“The Big 5” Substance Use Disorder Criteria

Earlier today, Bill Stauffer posted important and interesting content about the elimination of the classic diagnostic categories separating problematic use and addiction, their replacement with a simple list of criteria, and the relative uncertainties associated with the meaning (if any) concerning the number of criteria for SUD that may be met.  That post can be found here.

That post reminded me of conversations I have had over the years with Norman Hoffmann concerning what Norm calls “The Big 5”.

Norm has both published, and presented at national conferences, his work concerning what he calls “The Big 5” substance use disorder (SUD) criteria from the DSM-5.

In short, Norm has examined the relative weight of each of the 11 DSM-5 SUD criteria, separately, as applied to the probability of having any one or more additional positive criteria for SUD (from data collected on thousands of consecutively incarcerated individuals).
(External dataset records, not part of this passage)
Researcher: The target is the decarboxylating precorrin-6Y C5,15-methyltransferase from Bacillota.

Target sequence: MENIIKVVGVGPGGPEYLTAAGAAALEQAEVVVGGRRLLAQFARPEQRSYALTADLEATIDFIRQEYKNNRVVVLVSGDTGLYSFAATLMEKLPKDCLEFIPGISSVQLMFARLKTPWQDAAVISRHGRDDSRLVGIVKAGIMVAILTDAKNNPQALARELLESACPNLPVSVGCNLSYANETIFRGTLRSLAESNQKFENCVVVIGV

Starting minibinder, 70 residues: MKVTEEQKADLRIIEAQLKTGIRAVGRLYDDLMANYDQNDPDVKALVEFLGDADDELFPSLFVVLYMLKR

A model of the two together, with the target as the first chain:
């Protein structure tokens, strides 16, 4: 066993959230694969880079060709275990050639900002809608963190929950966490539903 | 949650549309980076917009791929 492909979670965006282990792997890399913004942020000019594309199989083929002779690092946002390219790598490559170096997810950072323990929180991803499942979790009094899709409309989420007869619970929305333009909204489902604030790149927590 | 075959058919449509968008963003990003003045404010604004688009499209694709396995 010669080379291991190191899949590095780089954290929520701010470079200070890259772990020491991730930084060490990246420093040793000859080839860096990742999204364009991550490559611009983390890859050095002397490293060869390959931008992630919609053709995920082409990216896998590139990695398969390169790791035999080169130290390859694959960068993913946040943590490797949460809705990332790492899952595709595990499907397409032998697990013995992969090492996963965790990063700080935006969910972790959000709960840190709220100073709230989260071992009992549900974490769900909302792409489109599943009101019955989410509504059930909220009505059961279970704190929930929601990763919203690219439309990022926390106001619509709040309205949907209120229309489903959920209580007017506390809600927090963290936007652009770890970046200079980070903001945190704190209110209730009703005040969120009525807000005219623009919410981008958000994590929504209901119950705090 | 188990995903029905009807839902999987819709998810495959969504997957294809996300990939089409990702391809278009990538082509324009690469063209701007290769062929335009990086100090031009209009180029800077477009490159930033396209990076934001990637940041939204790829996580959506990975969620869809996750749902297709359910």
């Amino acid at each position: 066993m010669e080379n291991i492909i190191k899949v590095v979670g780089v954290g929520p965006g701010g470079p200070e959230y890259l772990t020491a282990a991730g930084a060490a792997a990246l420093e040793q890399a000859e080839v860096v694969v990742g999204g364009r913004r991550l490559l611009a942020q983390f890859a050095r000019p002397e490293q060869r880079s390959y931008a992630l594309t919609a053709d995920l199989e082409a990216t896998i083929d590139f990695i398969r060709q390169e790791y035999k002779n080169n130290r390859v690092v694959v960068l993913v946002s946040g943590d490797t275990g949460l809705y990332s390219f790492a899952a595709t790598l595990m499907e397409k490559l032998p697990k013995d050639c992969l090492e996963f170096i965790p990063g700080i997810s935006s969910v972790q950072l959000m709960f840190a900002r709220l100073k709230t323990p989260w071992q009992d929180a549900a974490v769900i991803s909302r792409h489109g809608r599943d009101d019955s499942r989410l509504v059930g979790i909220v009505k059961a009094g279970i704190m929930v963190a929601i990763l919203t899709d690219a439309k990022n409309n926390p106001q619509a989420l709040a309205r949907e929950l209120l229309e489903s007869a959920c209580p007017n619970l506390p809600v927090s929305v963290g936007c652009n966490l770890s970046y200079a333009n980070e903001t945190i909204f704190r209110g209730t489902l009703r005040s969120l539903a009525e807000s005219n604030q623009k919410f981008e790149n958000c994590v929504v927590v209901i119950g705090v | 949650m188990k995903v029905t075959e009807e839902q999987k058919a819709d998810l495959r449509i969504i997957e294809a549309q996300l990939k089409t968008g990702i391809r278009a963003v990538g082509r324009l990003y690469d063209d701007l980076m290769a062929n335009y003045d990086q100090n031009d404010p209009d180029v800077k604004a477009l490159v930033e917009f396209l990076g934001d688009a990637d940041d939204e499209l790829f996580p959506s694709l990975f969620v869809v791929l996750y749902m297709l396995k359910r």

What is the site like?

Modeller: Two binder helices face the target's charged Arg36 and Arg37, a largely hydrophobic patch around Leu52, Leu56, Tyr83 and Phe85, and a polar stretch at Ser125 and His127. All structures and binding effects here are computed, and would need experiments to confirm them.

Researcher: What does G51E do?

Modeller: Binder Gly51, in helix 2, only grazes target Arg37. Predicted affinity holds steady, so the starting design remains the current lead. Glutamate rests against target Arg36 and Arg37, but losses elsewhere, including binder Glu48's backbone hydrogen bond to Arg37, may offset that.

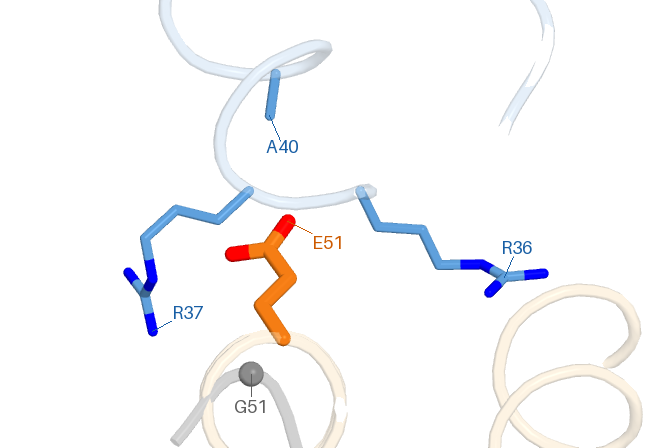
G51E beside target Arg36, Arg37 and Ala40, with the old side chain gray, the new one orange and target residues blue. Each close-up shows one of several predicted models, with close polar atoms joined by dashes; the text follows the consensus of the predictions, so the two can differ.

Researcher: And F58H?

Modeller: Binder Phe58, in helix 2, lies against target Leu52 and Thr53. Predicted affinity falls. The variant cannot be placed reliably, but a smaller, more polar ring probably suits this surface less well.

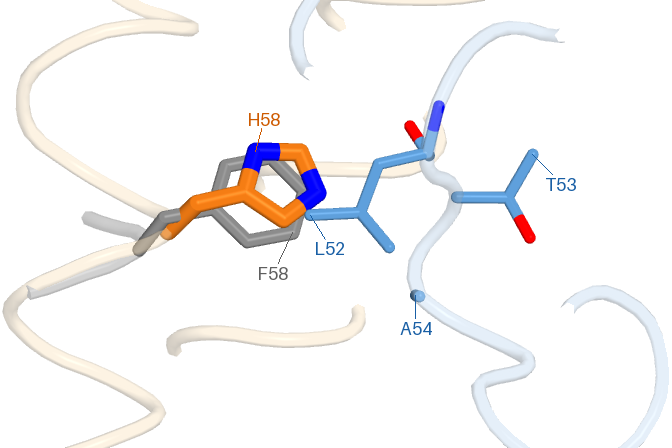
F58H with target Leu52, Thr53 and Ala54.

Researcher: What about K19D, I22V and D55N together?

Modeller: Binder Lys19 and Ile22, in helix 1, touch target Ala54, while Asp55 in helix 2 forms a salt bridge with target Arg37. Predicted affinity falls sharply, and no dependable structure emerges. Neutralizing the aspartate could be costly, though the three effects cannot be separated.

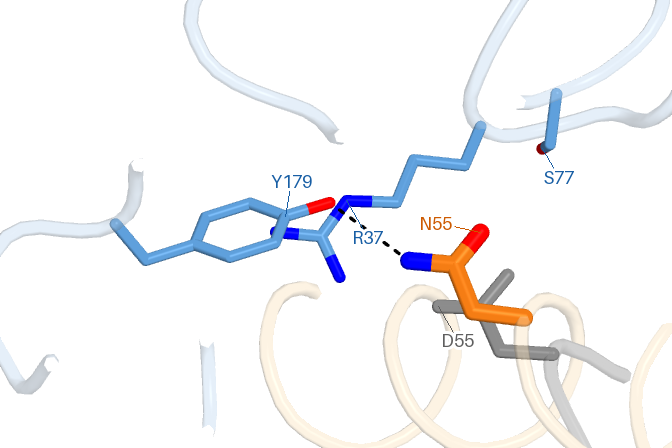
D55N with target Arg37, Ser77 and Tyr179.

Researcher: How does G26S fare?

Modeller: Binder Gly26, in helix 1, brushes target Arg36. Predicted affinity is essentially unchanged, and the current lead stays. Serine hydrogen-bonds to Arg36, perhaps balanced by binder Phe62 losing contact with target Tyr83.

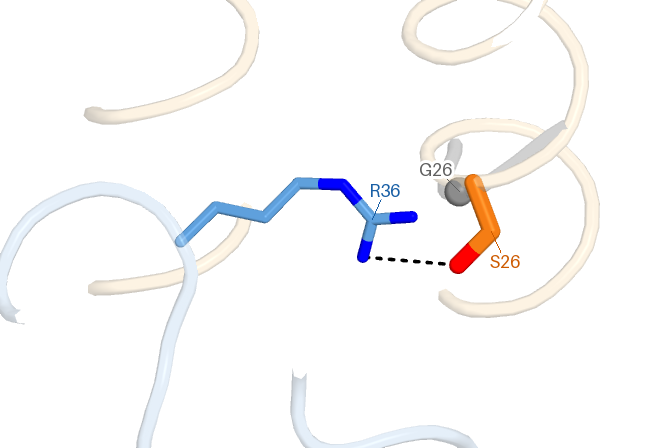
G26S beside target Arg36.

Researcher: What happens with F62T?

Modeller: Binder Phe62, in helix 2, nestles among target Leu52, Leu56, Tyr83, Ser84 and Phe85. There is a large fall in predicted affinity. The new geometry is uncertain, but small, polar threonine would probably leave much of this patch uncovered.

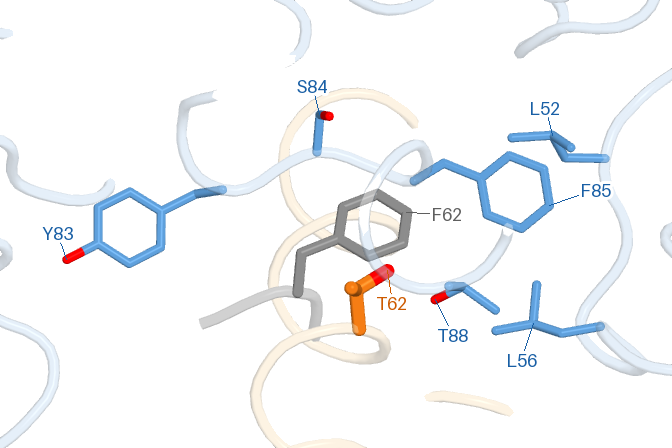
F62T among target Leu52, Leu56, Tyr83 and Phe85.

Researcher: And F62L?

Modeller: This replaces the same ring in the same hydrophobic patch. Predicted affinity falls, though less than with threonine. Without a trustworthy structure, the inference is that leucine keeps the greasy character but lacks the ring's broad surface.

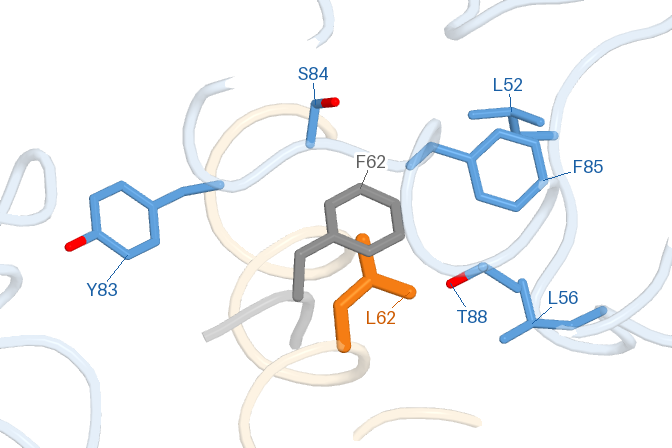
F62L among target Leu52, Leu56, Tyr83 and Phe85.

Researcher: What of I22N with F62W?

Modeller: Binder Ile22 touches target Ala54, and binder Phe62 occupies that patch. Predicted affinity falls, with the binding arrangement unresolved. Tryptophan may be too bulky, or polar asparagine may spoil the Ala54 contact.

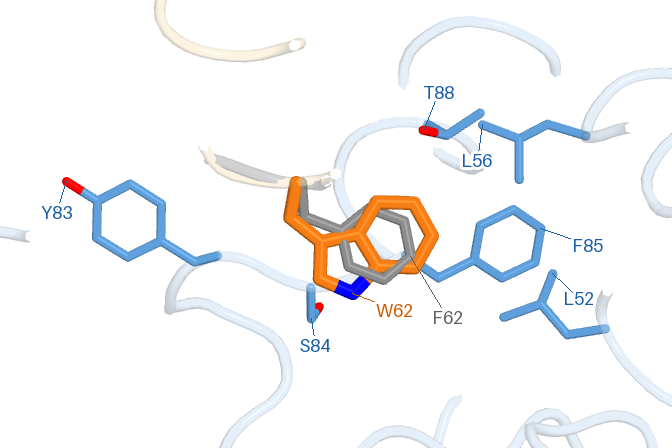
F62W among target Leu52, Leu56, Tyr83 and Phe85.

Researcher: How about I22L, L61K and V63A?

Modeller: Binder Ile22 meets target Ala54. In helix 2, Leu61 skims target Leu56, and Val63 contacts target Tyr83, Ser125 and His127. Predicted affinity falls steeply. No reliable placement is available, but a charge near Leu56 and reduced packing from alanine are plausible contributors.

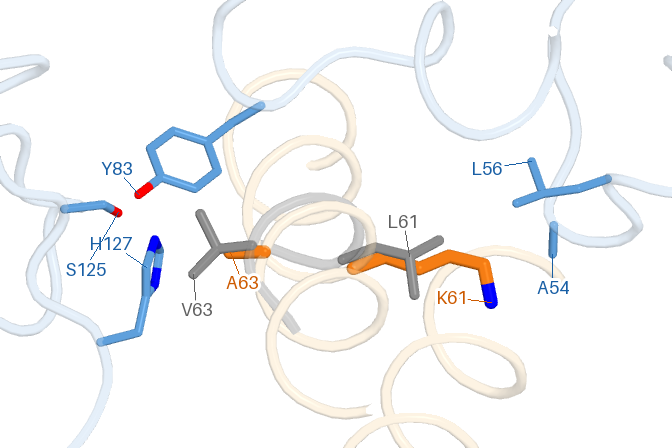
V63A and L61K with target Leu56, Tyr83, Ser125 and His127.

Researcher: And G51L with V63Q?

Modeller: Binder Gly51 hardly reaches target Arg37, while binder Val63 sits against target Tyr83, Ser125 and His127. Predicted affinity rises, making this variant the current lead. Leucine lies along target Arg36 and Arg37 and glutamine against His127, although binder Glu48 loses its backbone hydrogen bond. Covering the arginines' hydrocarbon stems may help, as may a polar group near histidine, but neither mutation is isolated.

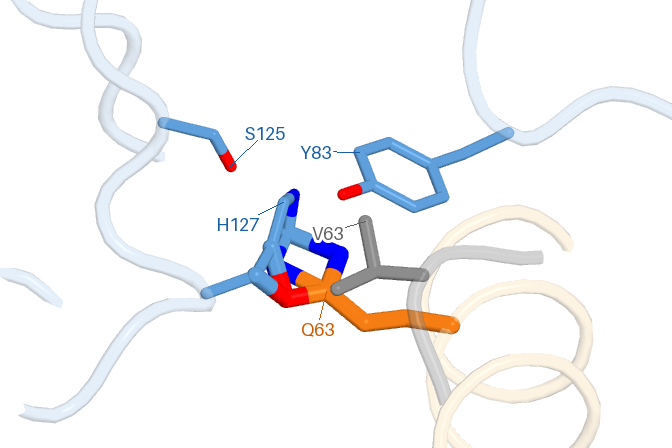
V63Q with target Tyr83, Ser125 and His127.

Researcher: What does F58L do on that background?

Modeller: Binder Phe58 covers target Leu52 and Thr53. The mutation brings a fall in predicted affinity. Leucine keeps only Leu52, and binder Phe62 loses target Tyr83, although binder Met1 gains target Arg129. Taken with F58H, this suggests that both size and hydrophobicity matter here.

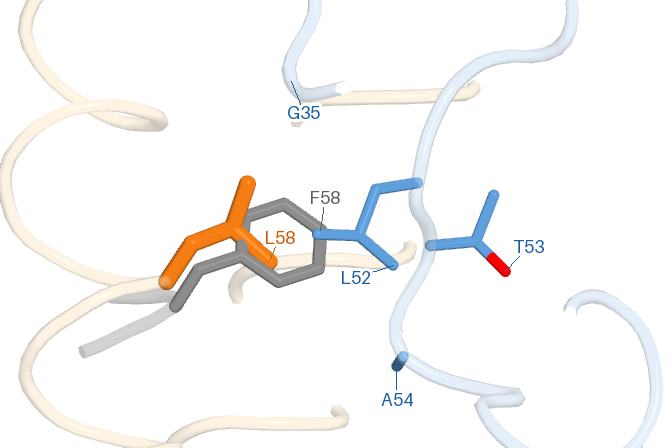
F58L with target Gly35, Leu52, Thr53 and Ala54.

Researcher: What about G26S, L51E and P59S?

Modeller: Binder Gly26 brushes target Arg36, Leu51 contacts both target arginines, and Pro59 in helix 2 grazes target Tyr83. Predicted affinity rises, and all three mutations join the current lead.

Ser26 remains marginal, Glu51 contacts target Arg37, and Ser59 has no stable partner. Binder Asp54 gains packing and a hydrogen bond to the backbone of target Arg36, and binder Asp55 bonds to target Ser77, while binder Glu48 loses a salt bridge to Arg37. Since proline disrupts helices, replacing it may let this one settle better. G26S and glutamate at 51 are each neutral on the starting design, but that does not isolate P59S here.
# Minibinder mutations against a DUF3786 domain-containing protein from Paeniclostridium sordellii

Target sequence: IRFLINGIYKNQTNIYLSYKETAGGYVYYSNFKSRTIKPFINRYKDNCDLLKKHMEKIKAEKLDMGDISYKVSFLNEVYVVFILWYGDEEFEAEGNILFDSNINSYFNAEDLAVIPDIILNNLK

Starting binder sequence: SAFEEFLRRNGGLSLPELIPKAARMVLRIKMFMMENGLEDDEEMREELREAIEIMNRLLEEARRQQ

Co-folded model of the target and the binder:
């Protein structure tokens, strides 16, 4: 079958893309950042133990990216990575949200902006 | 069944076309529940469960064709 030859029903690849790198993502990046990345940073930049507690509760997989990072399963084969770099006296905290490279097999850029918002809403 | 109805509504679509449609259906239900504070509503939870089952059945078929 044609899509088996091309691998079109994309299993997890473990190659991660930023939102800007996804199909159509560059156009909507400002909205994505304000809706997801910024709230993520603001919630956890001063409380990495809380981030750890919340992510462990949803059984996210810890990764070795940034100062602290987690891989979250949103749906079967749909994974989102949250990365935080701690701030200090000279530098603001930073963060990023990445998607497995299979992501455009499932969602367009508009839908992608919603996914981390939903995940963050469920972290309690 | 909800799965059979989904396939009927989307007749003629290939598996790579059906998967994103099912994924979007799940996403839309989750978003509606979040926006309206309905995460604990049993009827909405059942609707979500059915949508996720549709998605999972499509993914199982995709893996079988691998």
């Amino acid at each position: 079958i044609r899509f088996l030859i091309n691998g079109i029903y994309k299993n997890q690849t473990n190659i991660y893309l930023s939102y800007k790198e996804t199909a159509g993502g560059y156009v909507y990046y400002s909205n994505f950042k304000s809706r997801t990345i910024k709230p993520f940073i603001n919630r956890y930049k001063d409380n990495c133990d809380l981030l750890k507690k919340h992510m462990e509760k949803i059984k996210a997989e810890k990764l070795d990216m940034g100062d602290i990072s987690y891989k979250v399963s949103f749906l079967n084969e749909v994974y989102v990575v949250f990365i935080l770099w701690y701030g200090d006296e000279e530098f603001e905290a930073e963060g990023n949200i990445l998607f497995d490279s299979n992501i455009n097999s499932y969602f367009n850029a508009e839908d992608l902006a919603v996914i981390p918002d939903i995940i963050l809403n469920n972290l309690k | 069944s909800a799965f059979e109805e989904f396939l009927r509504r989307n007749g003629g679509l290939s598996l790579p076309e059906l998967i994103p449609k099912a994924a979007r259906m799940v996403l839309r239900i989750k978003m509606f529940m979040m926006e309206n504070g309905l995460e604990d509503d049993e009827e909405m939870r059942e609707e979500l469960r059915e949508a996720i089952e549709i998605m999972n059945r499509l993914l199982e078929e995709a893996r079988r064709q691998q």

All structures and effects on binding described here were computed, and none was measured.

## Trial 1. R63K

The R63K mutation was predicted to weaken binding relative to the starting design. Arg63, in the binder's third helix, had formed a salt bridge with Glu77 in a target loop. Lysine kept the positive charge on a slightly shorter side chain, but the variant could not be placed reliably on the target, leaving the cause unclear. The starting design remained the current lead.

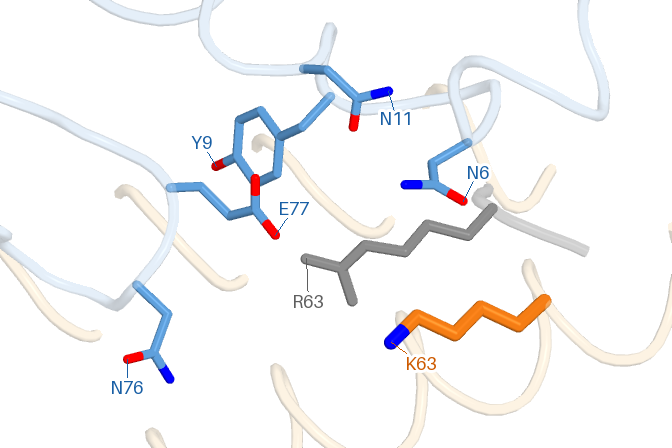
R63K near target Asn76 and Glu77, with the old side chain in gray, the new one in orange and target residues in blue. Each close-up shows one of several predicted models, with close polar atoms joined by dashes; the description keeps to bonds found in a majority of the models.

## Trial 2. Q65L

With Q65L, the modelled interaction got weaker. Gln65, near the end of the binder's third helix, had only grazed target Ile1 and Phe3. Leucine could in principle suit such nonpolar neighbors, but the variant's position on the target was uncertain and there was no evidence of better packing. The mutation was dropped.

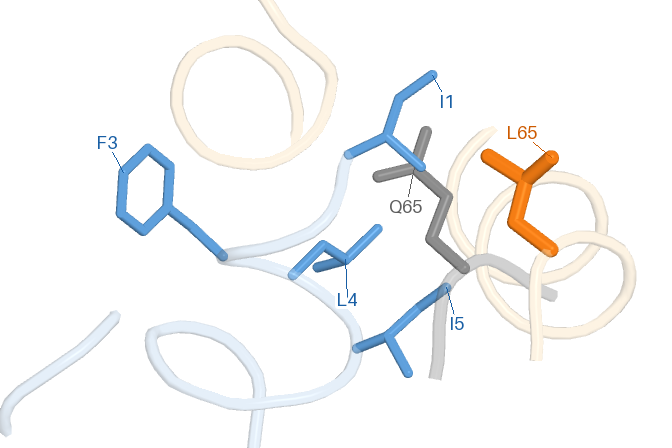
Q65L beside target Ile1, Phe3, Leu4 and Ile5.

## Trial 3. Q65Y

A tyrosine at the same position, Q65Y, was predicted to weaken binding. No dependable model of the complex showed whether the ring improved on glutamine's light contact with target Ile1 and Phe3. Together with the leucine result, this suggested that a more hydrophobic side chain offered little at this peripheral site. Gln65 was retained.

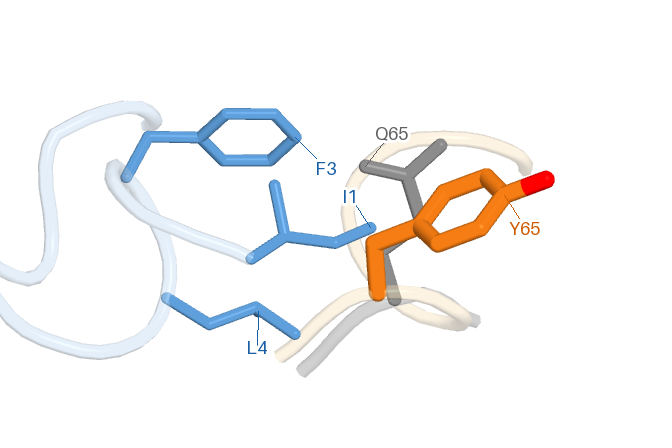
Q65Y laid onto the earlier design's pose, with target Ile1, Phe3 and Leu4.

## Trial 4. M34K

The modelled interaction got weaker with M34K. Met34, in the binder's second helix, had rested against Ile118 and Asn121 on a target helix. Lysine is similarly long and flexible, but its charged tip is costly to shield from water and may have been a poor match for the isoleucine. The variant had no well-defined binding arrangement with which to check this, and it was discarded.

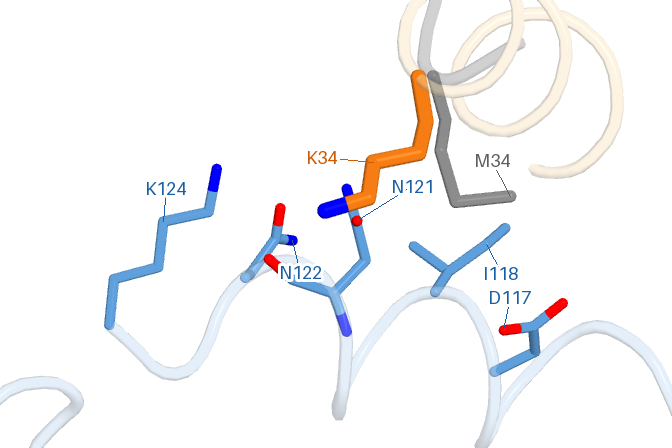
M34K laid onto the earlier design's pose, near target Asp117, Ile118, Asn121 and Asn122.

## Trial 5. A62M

The empirical questions and answers on The Big 5 as Norm has presented them are summarized here:

  1. Question: Which of the 11 DSM criteria for SUD are commonly found among individuals with no SUD diagnosis?
    • Answer: Tolerance, and Use in dangerous situations.
    • That is to say, in his sample, the presence of tolerance as a single factor did not make it more likely than not that any additional criteria were present – and the same was true of use in dangerous situations as a single factor.
  2. Question: Which of the 11 DSM criteria for SUD are commonly found among those with mild to moderate SUD?
    • Answer: Unplanned use, Time spent, Interpersonal conflicts, and Use in spite of medical/psychological conditions.
  3. Question: Which DSM criteria for SUD are found primarily in severe SUD’s?
    • Answer: Efforts to control/cut down but unable (rule setting), Craving with compulsion to use, Failure to fulfill role obligations, Activities given up or reduced, Withdrawal.
    • That is to say, in his sample, the presence of any one of these 5 criteria, separately, was more likely than not to be present among 6 or more total positive SUD criteria for any one individual.

In presenting these results from his research, Norm has asked if perhaps the total constellation of The Big 5 is what is commonly called the disease of addiction.   Interestingly, Norm has also noted the individual may fit mild or severe characteristics (aside from DSM scaling), based on The Big 5, and as a result he has expressed the following questions:

  • Are those with mild to moderate DSM ratings without any of the Big 5 able to moderate use with less intense and briefer services?
  • What are the implications of The Big 5 for etiology and course of illness of the individual?
  • Specifically, do those that are positive on 2 or more of Big 5 in fact require initial residential placement and/or more intense and longer care, and require abstinence – even when not numerically “Severe” according to DSM-5?

Overall, Norm encourages the clinician to consider the pattern of positive criteria, in addition to the mere total number of criteria present.